Instructions to follow: Nothing but the lines below from the one containing "With LC p.Phe97Met" through the one containing "HC p.Tyr31Gln, superimposed" should appear in the answer, exact and without pictures.

● ● ● ●

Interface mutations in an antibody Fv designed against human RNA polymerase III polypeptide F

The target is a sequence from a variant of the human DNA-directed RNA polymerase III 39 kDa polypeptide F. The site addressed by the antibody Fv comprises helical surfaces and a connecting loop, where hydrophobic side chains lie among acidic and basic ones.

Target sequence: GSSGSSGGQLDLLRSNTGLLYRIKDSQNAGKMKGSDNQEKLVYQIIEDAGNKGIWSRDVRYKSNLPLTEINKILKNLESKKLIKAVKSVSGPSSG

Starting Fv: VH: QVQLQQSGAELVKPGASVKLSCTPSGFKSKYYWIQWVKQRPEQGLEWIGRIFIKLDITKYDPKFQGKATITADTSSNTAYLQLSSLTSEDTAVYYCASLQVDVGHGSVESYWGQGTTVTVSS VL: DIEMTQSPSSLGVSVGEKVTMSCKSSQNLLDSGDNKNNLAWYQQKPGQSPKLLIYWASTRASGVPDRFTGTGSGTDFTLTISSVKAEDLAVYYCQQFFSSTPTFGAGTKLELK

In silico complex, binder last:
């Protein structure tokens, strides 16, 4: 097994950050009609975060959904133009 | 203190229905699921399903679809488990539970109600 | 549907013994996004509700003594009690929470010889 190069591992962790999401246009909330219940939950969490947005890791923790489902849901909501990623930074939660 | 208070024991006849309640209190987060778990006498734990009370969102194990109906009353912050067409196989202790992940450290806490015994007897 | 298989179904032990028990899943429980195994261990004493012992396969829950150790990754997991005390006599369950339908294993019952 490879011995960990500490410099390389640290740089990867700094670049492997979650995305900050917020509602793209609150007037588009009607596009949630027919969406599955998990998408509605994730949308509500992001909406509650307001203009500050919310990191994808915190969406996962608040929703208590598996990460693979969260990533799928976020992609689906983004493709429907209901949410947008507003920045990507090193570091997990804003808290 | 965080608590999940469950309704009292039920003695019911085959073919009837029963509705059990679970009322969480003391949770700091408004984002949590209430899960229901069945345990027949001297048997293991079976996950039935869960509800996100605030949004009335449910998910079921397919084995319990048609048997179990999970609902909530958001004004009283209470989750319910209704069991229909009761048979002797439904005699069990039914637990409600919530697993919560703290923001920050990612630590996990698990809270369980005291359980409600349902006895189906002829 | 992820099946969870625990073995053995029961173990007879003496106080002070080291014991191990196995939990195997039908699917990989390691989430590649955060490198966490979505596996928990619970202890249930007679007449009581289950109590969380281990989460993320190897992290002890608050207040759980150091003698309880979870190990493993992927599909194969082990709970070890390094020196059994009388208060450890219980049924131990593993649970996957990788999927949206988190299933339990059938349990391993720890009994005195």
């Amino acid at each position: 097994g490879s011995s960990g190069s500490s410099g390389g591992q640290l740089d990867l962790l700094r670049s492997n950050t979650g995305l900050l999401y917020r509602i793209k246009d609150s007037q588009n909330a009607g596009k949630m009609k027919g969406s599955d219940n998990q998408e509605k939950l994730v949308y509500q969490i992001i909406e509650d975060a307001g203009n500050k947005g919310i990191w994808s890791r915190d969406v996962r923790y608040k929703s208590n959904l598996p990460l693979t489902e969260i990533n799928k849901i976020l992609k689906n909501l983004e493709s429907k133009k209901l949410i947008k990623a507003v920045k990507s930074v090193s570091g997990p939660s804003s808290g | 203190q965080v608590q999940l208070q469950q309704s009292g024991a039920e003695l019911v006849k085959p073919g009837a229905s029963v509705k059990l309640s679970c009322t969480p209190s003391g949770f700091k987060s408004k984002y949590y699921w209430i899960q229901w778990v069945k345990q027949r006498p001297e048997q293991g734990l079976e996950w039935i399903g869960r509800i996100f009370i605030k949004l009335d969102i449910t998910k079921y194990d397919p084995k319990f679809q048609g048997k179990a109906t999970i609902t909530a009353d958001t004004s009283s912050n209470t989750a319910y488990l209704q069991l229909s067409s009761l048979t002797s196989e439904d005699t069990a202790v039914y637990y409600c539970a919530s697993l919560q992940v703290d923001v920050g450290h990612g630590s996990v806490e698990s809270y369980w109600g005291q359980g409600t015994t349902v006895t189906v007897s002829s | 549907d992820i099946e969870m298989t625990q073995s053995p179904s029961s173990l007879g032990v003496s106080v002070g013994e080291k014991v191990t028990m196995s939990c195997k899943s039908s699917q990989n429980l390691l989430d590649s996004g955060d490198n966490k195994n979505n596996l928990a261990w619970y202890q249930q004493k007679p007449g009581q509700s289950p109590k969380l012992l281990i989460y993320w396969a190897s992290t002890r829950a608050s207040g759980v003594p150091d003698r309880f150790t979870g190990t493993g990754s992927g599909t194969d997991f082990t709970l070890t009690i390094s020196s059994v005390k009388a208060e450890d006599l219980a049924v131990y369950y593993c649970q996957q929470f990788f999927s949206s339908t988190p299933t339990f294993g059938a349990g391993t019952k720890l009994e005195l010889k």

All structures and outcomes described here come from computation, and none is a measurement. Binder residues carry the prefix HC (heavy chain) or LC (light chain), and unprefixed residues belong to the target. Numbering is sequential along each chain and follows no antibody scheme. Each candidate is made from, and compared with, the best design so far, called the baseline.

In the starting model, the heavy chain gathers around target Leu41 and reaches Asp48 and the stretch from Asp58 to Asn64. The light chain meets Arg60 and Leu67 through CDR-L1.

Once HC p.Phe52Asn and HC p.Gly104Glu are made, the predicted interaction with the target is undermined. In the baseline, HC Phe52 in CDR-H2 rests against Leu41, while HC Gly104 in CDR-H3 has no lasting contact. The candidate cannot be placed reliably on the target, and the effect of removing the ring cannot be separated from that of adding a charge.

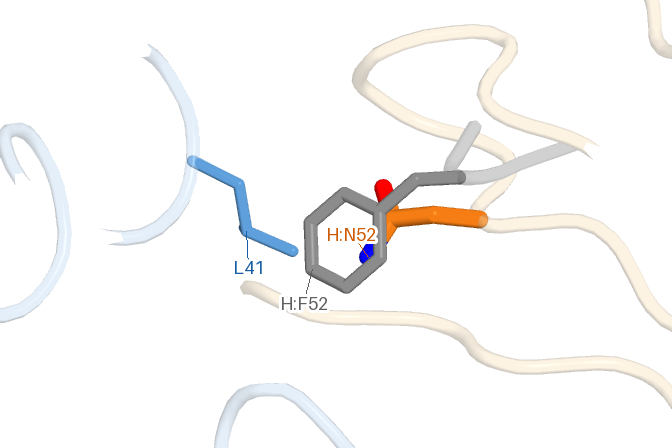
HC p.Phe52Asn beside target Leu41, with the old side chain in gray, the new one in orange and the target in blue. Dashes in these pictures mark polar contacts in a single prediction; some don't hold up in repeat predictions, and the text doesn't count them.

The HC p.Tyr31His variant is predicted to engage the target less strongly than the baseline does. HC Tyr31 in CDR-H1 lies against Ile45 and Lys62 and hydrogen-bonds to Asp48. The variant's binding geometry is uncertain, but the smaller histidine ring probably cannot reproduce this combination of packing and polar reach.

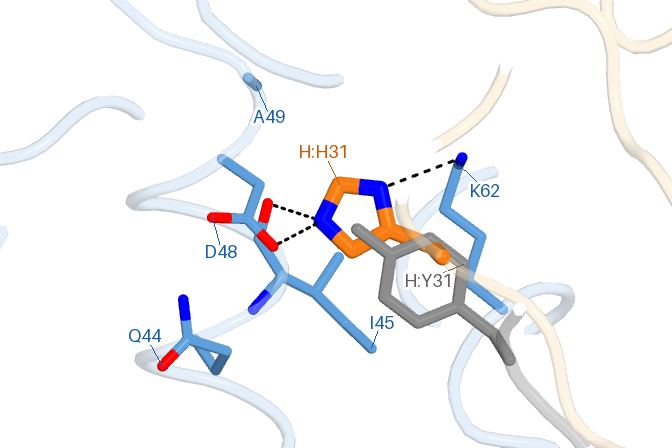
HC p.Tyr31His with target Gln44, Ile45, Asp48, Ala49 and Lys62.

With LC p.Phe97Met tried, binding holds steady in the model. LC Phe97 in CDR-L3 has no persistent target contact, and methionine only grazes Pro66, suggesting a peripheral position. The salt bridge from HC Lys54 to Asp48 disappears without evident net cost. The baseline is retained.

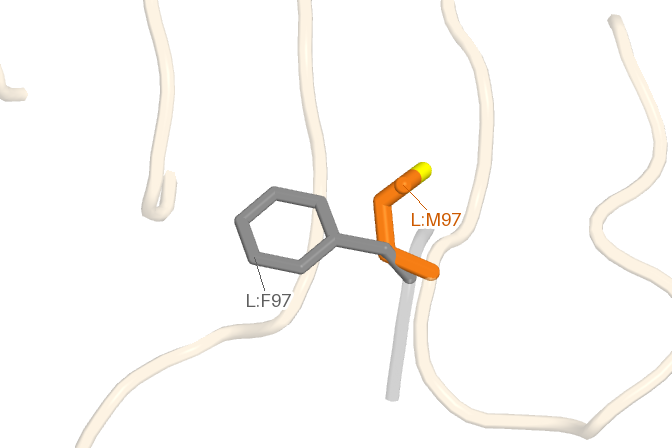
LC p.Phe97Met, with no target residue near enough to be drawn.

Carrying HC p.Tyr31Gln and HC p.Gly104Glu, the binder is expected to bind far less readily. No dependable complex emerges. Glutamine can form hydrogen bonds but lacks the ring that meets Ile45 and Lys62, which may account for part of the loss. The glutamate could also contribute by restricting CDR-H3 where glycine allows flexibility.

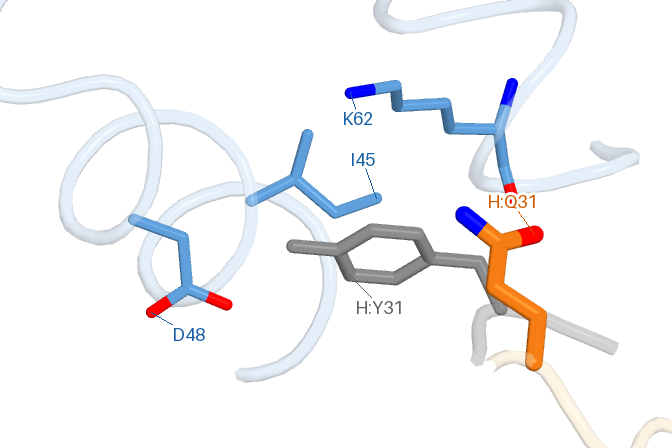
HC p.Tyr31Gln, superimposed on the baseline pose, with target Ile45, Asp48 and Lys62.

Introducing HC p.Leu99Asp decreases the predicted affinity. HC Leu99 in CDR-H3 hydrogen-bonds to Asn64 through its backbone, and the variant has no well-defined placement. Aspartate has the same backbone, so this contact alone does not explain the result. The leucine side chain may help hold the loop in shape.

● ● ● ●

Solution below:
With LC p.Phe97Met tried, binding holds steady in the model. LC Phe97 in CDR-L3 has no persistent target contact, and methionine only grazes Pro66, suggesting a peripheral position. The salt bridge from HC Lys54 to Asp48 disappears without evident net cost. The baseline is retained.

LC p.Phe97Met, with no target residue near enough to be drawn.

Carrying HC p.Tyr31Gln and HC p.Gly104Glu, the binder is expected to bind far less readily. No dependable complex emerges. Glutamine can form hydrogen bonds but lacks the ring that meets Ile45 and Lys62, which may account for part of the loss. The glutamate could also contribute by restricting CDR-H3 where glycine allows flexibility.

HC p.Tyr31Gln, superimposed on the baseline pose, with target Ile45, Asp48 and Lys62.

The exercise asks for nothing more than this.